[Extracted data entries]
+===+
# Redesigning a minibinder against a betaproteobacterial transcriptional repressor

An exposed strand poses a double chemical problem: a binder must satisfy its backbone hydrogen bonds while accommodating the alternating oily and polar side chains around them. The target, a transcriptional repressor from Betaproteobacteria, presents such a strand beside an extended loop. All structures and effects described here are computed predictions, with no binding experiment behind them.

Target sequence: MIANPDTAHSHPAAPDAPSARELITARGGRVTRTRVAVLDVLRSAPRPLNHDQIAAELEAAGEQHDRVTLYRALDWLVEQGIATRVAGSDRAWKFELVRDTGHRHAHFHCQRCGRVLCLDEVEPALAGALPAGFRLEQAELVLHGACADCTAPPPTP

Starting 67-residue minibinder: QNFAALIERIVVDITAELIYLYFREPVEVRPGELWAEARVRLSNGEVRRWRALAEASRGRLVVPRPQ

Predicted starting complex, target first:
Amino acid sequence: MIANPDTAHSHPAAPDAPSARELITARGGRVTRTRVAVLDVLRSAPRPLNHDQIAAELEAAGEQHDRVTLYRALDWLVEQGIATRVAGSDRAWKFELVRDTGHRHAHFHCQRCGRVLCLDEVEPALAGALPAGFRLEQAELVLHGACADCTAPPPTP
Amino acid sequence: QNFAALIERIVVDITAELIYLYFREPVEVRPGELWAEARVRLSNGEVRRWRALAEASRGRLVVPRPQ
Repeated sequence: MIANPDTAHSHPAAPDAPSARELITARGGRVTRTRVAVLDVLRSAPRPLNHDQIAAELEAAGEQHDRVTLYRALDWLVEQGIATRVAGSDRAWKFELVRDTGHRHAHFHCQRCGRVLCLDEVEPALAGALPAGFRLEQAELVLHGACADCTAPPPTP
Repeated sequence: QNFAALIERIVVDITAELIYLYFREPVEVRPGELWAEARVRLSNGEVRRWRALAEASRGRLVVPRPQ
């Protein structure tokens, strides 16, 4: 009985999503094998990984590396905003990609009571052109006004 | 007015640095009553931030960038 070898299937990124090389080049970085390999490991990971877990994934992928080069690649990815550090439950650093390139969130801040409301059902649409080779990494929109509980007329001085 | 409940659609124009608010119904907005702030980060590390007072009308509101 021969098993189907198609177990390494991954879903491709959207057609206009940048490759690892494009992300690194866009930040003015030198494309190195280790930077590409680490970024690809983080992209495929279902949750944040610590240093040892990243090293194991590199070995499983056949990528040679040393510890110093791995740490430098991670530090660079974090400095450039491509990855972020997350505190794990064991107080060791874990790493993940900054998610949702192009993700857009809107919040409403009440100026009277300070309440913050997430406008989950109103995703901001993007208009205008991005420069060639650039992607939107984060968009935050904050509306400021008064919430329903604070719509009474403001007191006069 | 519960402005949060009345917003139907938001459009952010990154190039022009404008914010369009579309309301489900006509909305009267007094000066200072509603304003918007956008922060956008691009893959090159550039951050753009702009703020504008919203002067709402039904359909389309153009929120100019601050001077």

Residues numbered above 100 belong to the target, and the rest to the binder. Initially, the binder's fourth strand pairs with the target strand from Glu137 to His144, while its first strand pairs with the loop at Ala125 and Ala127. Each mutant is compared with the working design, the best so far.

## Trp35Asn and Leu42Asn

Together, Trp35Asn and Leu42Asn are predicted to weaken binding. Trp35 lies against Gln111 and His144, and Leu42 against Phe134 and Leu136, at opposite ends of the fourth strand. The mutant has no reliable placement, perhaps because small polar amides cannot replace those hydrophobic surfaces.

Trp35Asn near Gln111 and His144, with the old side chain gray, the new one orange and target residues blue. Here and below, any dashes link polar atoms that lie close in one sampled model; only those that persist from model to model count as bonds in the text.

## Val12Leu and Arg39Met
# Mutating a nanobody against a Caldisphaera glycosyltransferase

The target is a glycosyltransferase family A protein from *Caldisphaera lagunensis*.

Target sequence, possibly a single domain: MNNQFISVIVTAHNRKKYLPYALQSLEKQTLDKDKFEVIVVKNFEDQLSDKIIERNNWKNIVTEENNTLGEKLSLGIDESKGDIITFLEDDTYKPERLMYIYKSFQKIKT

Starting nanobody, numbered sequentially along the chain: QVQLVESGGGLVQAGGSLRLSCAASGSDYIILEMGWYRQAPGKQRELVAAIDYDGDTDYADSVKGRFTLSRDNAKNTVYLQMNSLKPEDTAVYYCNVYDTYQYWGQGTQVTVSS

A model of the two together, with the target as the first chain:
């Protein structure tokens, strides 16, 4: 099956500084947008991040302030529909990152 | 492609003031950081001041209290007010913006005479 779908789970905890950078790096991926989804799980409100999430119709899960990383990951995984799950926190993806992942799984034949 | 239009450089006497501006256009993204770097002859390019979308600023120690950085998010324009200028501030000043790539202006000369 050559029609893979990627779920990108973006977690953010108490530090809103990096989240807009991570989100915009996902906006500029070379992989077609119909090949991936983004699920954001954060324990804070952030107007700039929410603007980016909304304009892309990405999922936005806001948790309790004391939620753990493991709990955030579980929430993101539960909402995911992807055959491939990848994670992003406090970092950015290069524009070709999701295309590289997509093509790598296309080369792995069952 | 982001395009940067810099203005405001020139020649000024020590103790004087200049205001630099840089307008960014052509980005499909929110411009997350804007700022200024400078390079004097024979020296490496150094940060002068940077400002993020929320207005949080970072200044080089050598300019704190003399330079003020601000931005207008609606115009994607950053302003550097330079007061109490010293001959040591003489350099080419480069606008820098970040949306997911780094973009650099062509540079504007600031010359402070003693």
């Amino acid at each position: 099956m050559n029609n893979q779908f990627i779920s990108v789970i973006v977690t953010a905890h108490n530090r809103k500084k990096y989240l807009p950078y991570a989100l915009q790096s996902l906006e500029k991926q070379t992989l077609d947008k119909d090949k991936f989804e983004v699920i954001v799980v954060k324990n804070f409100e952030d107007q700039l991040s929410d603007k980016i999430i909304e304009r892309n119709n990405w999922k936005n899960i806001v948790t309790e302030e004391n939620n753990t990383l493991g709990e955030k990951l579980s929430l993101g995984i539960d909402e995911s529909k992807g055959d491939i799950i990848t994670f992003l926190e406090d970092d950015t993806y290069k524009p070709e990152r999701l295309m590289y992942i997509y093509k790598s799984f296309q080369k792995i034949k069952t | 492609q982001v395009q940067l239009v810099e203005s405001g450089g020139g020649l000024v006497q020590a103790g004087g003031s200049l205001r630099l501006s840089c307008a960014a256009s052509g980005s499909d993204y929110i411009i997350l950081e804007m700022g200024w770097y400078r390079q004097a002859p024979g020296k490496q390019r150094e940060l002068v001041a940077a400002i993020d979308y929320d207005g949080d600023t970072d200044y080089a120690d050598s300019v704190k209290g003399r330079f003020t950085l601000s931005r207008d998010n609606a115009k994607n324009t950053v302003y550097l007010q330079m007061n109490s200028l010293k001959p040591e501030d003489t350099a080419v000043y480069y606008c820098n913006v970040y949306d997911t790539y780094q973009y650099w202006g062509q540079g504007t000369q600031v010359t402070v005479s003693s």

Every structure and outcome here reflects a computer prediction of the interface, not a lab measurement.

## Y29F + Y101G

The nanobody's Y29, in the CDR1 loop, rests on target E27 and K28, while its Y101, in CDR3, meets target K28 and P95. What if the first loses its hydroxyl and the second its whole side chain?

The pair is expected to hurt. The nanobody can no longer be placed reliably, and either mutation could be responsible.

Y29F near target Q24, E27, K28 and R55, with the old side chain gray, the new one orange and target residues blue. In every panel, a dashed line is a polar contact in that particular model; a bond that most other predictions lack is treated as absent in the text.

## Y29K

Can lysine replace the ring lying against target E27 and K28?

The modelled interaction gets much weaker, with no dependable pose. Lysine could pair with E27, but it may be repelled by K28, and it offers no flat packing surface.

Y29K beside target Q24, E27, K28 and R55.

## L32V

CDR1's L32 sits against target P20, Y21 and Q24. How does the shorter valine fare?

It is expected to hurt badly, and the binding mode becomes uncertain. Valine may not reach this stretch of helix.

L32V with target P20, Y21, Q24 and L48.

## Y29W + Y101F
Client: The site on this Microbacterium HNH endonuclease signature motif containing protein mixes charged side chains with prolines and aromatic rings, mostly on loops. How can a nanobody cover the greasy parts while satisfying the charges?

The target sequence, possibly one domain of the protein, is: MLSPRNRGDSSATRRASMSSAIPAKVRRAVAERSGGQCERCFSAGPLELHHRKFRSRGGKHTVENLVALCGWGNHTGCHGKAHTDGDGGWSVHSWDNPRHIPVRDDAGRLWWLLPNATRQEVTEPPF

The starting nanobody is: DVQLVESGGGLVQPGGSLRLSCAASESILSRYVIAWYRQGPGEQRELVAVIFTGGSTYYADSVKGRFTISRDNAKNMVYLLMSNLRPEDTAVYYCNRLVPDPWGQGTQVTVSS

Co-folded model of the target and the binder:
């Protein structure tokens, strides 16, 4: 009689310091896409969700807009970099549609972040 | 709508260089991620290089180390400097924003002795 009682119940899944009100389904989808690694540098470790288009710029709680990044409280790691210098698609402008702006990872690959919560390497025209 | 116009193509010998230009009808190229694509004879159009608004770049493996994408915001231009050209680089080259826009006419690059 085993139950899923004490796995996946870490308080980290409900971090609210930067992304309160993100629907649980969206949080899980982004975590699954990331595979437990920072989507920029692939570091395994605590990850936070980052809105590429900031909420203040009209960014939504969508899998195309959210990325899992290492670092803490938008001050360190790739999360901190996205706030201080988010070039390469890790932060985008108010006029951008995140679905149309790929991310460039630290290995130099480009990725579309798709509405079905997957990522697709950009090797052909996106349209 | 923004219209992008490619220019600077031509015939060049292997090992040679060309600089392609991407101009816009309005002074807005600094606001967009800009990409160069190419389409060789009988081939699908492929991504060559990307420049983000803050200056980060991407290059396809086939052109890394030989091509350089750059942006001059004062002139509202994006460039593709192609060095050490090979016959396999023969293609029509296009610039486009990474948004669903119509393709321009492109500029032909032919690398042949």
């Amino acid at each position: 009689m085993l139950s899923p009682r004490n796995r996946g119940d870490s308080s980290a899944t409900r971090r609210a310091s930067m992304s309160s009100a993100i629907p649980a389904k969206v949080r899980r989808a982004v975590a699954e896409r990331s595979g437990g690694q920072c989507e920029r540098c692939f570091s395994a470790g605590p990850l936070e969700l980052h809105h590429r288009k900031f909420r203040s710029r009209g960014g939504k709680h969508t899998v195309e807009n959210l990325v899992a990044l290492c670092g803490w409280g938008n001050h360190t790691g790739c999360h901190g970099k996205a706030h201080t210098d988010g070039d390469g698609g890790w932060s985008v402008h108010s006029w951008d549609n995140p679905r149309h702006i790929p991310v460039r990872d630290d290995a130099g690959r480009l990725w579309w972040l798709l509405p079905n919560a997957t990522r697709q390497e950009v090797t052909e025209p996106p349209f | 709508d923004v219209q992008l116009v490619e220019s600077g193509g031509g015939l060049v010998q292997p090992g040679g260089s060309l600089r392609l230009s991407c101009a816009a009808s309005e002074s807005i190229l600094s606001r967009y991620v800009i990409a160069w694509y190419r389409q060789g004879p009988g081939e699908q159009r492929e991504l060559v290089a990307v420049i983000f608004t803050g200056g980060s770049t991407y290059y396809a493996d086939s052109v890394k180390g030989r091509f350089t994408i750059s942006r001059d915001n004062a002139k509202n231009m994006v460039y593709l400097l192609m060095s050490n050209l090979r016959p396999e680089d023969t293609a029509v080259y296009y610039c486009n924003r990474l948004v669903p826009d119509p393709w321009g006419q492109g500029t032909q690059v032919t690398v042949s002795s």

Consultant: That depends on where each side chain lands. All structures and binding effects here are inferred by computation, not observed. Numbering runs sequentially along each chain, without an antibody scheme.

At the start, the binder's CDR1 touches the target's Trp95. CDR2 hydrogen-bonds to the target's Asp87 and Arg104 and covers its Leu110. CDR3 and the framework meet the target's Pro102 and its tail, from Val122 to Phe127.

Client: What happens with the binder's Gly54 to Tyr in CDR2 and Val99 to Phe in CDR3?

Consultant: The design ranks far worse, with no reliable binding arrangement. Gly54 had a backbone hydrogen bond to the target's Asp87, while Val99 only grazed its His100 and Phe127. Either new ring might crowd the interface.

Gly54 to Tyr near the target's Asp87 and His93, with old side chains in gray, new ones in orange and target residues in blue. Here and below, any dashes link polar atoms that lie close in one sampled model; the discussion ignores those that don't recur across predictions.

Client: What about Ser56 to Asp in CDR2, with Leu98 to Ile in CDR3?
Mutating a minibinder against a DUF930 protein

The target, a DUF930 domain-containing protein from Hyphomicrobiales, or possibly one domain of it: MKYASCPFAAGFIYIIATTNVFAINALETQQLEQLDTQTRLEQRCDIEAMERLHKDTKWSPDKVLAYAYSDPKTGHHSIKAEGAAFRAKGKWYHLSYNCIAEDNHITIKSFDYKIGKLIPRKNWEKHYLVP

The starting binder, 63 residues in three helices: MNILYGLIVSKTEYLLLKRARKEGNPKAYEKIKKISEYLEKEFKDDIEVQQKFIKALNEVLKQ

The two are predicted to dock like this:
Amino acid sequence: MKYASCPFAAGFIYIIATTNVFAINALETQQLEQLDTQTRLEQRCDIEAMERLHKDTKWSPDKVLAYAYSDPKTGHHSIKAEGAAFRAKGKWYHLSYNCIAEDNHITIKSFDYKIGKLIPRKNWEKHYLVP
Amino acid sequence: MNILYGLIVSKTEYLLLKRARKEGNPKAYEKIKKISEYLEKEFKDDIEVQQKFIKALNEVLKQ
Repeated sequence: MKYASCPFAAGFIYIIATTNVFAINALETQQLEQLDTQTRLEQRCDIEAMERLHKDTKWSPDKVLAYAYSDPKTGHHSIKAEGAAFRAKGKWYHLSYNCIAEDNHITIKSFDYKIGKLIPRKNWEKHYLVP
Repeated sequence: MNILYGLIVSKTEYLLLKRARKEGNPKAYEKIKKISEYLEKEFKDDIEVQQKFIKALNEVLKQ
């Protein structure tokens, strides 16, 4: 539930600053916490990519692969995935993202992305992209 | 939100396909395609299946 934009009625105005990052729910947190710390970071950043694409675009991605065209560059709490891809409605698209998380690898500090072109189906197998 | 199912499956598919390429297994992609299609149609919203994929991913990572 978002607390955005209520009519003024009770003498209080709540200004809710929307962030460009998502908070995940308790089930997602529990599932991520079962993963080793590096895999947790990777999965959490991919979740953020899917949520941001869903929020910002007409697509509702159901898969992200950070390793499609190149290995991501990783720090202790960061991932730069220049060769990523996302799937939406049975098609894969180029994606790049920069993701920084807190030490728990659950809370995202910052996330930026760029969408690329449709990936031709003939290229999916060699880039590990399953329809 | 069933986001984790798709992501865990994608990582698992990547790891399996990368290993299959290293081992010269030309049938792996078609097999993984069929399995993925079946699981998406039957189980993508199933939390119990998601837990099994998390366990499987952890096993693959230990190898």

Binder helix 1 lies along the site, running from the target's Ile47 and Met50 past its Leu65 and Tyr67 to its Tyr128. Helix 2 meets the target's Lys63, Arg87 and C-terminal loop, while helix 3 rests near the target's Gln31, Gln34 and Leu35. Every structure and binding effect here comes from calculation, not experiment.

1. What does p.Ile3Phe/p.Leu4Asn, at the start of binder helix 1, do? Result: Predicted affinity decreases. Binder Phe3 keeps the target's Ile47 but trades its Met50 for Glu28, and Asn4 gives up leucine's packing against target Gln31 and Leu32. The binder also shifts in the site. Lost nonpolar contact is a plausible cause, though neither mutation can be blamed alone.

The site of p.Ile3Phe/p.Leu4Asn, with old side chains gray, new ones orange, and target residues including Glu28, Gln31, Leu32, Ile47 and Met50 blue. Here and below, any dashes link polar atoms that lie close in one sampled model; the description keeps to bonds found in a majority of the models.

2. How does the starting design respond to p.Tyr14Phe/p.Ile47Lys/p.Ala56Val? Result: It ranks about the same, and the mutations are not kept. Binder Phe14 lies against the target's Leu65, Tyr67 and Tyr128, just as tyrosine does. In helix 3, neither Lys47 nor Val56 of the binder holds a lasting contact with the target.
+===+
→ **Work order**:
Write down exactly the span of lines above from the one containing "The pair is" to the one containing "## Y29W + Y101F", both ends included.

→ **Task output**:
The pair is expected to hurt. The nanobody can no longer be placed reliably, and either mutation could be responsible.

Y29F near target Q24, E27, K28 and R55, with the old side chain gray, the new one orange and target residues blue. In every panel, a dashed line is a polar contact in that particular model; a bond that most other predictions lack is treated as absent in the text.

## Y29K

Can lysine replace the ring lying against target E27 and K28?

The modelled interaction gets much weaker, with no dependable pose. Lysine could pair with E27, but it may be repelled by K28, and it offers no flat packing surface.

Y29K beside target Q24, E27, K28 and R55.

## L32V

CDR1's L32 sits against target P20, Y21 and Q24. How does the shorter valine fare?

It is expected to hurt badly, and the binding mode becomes uncertain. Valine may not reach this stretch of helix.

L32V with target P20, Y21, Q24 and L48.

## Y29W + Y101F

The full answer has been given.